Between 1968 and 1971, the comic was adapted for a series of animated shorts, when Hanne Hastrup wrote the scripts and Jannik Hastrup animated and produced 19 short films for the Danish public TV station Danmarks Radio. The last of the short films, Flugten Fra Amerika (Escape from America) has an anti-American message that prevented it from being broadcast. No new Cirkeline films were released until 1998.

The first Cirkeline book was published in 1969, and in 1998, she took the leap to the big cinema screen in the first of 3 feature films. Cirkeline became a brand, which has grown stronger and stronger ever since and today there are 9 books, music CDs and a range of products from underwear to cups and plates.

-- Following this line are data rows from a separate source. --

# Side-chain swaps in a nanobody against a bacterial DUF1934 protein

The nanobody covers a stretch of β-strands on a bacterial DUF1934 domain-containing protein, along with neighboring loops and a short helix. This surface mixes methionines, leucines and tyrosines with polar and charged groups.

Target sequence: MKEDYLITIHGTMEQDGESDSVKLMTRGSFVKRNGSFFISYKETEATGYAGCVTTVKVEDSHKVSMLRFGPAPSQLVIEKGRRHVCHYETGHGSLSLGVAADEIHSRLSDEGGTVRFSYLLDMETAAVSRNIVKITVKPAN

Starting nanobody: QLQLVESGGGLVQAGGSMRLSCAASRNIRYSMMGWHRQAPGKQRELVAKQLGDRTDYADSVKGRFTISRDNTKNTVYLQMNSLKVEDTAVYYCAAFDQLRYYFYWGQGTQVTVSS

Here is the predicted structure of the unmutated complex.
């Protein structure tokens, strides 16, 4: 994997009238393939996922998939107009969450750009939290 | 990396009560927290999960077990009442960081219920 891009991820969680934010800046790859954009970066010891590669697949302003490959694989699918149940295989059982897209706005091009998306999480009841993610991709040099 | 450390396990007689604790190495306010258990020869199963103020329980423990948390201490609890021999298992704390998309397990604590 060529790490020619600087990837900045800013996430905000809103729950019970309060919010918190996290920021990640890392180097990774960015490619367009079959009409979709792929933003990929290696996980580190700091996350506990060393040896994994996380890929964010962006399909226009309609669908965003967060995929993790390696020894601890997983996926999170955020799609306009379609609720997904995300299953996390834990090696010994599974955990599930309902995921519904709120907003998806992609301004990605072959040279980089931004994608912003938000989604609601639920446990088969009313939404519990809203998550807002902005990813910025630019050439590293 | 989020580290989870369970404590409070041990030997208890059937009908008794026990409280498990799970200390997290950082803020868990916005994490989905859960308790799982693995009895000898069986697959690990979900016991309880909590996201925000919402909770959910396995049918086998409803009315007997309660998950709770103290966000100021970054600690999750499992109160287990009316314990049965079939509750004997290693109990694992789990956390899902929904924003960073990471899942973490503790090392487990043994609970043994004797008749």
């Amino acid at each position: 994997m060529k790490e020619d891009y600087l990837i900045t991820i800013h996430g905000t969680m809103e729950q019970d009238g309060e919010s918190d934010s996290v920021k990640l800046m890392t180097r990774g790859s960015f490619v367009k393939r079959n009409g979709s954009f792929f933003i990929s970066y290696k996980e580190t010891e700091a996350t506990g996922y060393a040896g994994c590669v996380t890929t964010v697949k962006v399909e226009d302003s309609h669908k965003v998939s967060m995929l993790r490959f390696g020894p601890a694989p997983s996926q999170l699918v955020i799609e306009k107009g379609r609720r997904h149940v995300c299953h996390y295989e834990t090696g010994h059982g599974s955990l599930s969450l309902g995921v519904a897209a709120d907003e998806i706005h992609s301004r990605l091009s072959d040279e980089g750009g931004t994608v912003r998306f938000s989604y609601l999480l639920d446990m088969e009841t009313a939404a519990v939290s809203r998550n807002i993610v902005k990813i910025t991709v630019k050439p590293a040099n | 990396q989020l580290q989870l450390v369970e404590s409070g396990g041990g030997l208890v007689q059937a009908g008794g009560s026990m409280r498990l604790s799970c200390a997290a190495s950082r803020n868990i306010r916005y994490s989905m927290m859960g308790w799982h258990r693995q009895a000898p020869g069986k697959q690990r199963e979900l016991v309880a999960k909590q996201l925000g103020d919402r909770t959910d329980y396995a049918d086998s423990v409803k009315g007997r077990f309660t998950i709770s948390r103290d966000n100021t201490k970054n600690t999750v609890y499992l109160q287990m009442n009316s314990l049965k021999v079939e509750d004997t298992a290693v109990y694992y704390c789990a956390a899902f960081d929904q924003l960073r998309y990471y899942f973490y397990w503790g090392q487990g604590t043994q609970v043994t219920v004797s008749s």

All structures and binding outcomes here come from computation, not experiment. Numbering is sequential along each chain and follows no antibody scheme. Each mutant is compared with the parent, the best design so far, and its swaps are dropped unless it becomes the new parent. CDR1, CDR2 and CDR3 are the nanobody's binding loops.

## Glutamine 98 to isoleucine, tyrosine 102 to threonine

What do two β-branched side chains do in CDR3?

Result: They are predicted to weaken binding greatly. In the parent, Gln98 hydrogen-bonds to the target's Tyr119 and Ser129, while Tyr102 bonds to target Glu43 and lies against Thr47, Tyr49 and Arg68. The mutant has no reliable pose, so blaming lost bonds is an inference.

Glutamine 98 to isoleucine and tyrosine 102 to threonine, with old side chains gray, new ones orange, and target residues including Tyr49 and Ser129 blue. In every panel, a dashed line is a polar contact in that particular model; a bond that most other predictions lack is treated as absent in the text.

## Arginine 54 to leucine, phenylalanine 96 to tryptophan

Several of the film's songs, written by Hans-Henrik Ley, have become classics - e.g. "Bim, Bam, Busse" ("Mile, Male, Mole"), "Snemusen Knud" ("Knut the Snowmouse") and "Cirkeline har fødselsdag" ("Circleen's birthday").

The character has been loved by children for generations, and has her own app and a significant following on Facebook.

==Films==
Cirkeline appears in the following animated feature-length films:
- Circleen: City Mouse, Cirkeline: Storbyens mus (1998, Denmark)
- Circleen: Mice and Romance, Cirkeline 2: Ost og Kærlighed (2000, Denmark)
- Circleen and World's smallest superhero, Cirkeline og Verdens mindste superhelt (2004, Denmark)
- Circleen, Coco and the Wild Rhino, Cirkeline, Coco og det vilde næsehorn (2018, Denmark)

==Video Games==
Circleen: City Mouse (1998, PC), an interactive story-game based on the film of the same name was released on CD-ROM in 1998. The game was developed by Gonzoft.

The mobile game Cirkeline (2012, iOS) was released on the 12th of January 2012. The game was developed by Betapilot.
==Stamps==
In 2002, Post Danmark (the Danish postal service) made four postage stamp featuring Danish comic book characters. The stamps featured Cirkeline, Valhalla, Rasmus Klump, and Jungledyret Hugo.